So, according to Brazil's Finance Minister, we are in the midst of an international currency war. Some observers worry that trade wars will now follow.

Well, I did say that exchange rate policy was going to be a major theme this year. As well as the ongoing crisis in the euro area, we have had a resumption of the contentious debate over the future of China's exchange rate.

The latter has now flared up again. China's move earlier this year to allow the RMB to appreciate has delivered change so modest that it has failed to placate an increasingly impatient Washington. The game of currency Kabuki – seen recently in the quite blatant timing of currency moves to try to head-off US political pressures – is reaching its limits. President Obama has now made very public his views on the need for a stronger RMB, and on Wednesday, the US House of Representatives voted to give the Obama Administration expanded authority to levy tariffs on nearly all Chinese imports to the US. For its part, Beijing continues to deny that the RMB is the problem (more on that in a follow-up post).

If Brazil's Guido Mantega is right, and we are now in the middle of a series of competitive devaluations, what does that mean for the world economy? The pessimistic view is that we would be in danger of re-running the destabilising, beggar-thy-neighbour policies of the 1930s.
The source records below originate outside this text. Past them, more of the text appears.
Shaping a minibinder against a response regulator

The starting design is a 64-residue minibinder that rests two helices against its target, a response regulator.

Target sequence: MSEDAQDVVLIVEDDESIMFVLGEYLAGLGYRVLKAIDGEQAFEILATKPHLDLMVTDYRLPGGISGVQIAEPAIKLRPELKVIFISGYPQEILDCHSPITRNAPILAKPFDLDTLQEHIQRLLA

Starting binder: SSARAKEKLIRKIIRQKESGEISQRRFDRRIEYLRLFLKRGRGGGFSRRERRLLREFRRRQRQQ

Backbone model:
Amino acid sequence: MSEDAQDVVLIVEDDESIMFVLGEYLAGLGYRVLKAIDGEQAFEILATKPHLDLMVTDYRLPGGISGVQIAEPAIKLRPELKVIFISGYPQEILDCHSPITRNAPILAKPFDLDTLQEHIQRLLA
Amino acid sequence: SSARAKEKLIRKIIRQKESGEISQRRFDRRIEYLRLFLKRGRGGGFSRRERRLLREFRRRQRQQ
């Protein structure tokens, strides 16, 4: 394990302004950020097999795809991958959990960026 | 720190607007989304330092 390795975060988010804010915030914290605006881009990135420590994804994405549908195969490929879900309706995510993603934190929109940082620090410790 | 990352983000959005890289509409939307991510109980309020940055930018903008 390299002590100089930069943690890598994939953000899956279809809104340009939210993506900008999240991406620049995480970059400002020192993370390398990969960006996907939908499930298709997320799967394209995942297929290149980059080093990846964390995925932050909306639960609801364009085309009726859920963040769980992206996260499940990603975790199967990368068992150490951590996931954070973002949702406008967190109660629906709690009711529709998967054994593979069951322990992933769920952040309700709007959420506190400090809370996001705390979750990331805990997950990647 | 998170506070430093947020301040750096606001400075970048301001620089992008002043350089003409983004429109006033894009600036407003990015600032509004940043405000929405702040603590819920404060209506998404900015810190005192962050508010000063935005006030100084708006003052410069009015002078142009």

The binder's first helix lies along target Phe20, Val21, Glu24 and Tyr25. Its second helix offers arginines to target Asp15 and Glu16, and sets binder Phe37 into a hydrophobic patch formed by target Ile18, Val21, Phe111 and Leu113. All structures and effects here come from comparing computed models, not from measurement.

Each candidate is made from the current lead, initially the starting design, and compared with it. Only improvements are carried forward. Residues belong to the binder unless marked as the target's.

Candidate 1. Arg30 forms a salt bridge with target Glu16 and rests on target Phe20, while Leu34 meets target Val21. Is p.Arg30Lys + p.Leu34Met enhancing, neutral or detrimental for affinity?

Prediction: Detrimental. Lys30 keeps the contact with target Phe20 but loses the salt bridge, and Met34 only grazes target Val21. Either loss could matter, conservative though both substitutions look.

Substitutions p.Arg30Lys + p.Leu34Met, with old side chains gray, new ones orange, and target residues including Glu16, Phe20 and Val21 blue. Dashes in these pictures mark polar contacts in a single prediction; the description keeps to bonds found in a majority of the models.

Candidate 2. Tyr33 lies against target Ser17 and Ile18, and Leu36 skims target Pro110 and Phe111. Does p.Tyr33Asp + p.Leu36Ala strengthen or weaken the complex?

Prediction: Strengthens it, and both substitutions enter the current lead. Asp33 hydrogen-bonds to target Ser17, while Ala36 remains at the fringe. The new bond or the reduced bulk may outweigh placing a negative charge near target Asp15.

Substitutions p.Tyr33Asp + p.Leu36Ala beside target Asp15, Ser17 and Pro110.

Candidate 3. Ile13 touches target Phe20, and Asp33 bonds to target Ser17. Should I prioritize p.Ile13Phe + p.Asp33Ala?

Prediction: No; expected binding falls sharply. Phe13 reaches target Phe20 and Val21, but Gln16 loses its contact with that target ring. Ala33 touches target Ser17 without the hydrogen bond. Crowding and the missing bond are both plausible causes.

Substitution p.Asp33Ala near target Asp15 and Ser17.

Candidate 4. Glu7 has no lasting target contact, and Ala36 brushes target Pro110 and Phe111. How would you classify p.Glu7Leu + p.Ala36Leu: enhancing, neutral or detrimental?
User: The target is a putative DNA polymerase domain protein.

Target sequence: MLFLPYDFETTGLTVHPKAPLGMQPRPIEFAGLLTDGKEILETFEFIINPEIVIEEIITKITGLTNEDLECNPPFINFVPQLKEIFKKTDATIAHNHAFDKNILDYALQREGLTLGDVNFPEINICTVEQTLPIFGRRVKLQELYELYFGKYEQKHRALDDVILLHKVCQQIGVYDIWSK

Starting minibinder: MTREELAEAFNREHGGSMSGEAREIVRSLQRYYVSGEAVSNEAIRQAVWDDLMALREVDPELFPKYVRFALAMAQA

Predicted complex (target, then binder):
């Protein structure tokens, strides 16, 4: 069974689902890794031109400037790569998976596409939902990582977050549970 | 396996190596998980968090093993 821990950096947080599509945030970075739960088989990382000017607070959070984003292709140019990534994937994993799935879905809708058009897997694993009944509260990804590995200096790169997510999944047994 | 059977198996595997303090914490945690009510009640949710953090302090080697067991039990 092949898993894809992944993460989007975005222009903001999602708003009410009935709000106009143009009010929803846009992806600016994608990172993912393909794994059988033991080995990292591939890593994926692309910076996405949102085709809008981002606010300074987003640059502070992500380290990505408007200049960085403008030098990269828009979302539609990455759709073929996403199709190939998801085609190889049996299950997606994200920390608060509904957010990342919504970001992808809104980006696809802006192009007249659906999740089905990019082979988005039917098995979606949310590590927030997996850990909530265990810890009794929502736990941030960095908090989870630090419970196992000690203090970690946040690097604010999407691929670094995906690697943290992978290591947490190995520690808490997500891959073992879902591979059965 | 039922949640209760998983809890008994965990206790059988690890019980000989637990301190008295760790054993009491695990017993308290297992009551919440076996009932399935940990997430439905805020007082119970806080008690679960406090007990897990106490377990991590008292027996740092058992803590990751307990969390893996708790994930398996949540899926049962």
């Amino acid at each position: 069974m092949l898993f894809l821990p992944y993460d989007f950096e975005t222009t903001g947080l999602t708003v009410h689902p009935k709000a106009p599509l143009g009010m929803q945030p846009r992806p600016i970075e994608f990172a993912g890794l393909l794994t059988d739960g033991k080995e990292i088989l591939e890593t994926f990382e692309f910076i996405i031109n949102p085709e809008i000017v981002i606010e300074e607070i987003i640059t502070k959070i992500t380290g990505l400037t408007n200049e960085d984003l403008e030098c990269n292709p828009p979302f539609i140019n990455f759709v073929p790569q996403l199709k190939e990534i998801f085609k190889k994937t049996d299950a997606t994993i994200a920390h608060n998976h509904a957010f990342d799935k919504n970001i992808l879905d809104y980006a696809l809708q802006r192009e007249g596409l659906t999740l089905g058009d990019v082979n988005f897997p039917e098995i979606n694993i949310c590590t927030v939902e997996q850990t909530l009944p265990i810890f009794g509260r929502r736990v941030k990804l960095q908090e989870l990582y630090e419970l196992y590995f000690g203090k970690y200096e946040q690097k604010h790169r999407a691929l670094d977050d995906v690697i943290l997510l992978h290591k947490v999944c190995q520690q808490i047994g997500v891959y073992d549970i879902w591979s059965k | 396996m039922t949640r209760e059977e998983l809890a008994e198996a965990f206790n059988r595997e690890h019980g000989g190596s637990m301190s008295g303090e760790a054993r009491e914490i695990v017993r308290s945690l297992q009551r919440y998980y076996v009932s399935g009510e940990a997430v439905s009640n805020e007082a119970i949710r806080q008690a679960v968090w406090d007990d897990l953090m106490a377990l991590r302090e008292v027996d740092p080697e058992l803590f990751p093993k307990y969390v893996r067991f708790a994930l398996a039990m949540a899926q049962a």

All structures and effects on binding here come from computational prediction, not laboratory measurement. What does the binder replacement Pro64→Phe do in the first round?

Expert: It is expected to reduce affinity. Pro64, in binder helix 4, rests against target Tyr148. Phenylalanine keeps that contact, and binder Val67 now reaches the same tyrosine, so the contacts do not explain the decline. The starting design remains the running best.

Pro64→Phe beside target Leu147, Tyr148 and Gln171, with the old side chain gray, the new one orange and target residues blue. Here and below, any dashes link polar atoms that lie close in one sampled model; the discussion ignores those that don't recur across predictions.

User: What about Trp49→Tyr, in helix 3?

A more optimistic take is that competitive devaluations deliver a form of uncoordinated monetary easing that can support activity in the depressed developed world. That may right, but as the US-China spat highlights, any benefits would have to be set against the risk of triggering a major rise in protectionism and, as a result, a deterioration in the health of the US-China relationship more generally.

It follows that dealing with the world's exchange rate problems should be high on the agenda at the upcoming G-20 meeting in November in Korea. But finding a compromise is not going to be easy. 
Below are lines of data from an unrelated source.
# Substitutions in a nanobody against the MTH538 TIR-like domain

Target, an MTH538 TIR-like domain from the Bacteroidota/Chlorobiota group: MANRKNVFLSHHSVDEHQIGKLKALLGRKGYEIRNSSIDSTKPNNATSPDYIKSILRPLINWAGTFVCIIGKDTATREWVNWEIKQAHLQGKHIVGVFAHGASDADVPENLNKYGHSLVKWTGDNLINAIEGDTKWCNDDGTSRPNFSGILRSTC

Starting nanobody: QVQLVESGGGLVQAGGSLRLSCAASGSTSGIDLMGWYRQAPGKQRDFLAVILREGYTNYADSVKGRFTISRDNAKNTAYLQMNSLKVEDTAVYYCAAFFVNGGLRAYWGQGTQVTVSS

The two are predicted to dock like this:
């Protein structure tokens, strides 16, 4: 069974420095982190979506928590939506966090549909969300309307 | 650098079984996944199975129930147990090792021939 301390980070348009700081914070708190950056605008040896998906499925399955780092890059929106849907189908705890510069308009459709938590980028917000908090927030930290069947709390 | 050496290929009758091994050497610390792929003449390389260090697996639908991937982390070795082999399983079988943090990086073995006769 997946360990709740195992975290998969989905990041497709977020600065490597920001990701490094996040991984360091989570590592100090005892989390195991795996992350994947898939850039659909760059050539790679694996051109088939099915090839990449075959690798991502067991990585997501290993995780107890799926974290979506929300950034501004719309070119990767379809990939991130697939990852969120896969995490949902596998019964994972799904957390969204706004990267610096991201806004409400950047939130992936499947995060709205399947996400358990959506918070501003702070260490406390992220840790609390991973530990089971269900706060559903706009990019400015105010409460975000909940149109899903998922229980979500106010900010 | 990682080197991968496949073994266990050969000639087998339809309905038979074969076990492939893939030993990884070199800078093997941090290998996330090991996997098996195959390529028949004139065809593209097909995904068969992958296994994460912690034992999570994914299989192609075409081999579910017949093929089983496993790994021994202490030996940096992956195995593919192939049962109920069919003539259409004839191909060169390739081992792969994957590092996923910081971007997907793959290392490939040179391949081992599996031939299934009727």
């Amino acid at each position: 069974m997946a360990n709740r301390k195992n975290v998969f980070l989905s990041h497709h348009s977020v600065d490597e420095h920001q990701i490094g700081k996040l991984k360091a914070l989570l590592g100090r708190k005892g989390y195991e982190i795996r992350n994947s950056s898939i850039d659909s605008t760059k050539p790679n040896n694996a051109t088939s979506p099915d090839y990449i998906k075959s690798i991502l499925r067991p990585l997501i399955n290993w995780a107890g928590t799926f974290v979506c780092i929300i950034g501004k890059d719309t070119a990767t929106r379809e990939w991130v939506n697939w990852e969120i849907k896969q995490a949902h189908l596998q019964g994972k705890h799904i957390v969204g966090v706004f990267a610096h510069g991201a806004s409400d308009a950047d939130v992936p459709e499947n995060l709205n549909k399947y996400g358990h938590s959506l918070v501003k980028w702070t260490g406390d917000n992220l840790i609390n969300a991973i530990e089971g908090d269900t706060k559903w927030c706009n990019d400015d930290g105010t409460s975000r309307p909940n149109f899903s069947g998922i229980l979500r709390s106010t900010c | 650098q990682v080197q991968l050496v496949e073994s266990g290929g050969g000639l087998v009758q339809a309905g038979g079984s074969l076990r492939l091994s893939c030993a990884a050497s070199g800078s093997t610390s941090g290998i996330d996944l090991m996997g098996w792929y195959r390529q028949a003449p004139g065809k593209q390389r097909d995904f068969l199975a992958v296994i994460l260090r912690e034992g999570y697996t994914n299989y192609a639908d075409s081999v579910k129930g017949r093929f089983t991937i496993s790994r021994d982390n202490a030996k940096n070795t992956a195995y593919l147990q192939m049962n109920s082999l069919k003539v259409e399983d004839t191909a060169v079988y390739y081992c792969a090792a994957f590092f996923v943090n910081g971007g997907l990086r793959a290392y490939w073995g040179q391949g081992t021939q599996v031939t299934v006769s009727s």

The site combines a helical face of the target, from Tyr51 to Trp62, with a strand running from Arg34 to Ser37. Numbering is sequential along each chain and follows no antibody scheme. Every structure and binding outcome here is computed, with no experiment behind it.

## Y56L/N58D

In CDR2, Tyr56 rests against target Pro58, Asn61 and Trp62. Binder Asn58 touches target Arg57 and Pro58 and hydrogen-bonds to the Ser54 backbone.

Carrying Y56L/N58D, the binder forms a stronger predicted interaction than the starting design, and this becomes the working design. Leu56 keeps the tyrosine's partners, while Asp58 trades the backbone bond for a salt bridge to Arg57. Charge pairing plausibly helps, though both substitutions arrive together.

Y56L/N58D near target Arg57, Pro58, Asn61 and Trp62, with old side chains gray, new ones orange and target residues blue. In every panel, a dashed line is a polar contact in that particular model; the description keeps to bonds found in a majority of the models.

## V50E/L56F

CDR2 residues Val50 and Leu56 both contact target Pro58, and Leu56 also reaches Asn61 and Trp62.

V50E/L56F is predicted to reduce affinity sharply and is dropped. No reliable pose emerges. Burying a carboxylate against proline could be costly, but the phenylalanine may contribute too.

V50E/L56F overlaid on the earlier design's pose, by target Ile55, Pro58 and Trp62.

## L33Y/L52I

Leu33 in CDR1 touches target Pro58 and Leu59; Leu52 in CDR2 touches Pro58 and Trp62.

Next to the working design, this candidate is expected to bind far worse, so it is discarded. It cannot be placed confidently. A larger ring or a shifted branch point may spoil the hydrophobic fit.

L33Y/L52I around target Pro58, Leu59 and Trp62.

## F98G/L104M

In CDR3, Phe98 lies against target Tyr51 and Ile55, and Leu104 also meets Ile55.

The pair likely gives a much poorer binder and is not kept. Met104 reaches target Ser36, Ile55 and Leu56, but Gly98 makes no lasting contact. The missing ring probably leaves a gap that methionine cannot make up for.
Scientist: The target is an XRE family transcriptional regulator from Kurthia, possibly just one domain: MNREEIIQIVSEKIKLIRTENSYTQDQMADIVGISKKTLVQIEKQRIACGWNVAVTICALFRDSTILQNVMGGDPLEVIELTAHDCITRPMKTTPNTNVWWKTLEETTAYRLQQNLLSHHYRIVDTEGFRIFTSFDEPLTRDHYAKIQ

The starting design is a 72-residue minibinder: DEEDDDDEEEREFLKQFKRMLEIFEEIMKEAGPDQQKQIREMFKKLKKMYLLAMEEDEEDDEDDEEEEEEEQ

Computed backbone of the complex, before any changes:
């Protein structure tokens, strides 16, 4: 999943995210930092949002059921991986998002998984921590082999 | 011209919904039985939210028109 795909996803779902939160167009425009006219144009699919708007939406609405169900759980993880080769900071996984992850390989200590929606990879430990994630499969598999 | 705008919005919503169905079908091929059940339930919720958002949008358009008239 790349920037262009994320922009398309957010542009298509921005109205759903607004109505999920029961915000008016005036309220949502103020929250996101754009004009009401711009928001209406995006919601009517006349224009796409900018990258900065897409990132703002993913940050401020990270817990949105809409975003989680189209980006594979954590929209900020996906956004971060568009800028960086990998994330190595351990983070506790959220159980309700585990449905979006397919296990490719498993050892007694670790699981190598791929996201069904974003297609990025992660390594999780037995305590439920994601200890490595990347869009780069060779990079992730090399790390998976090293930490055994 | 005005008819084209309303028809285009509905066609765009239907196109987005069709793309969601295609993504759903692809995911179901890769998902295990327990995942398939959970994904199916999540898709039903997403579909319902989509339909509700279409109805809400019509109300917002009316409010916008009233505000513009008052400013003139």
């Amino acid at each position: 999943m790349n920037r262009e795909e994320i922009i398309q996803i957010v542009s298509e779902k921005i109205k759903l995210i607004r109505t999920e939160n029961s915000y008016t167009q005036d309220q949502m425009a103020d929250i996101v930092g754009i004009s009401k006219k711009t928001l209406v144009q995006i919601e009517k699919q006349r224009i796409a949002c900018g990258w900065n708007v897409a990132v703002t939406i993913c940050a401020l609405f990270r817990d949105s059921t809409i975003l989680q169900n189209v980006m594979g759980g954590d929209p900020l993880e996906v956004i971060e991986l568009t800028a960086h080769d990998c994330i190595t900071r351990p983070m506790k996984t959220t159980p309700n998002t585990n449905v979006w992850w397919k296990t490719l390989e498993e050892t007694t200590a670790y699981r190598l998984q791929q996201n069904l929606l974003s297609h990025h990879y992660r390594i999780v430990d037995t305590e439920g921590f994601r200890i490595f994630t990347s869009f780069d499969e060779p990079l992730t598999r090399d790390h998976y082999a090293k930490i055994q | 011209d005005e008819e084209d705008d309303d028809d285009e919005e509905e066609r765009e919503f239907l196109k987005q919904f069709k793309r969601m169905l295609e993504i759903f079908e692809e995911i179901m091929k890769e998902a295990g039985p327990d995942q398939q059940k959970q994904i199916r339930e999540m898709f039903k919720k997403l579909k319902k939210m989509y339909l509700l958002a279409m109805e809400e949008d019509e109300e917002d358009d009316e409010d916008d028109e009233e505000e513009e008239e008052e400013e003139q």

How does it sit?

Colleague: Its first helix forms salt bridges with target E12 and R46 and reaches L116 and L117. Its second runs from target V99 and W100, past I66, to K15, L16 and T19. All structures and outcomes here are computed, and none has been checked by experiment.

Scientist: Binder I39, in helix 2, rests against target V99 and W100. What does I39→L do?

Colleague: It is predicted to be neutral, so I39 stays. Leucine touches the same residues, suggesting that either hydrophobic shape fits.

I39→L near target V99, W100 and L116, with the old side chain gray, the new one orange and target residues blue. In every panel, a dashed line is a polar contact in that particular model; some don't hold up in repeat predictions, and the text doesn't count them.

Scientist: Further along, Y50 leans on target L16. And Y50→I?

Several commentators have noted that we recently passed the 25th anniversary of the Plaza Accord, and expressed a hope that the G20 could yet deliver something similar. Unfortunately, Plaza is not a particularly helpful example. For a start, there is plenty of disagreement over whether it actually worked in the way its supporters claim. Then there is the fairly common (albeit disputed) view that Plaza was bad news for Japan's economy, and that China should not repeat Tokyo's mistakes. And finally, there is a big difference between the G5 (as it was when Plaza was signed) and the G20: the former is a club of relatively like-minded rich countries, while the latter is much more diverse in terms of membership and interests.

International economic cooperation and policy coordination was problematic enough at the time of the Plaza Accord; it looks even harder now.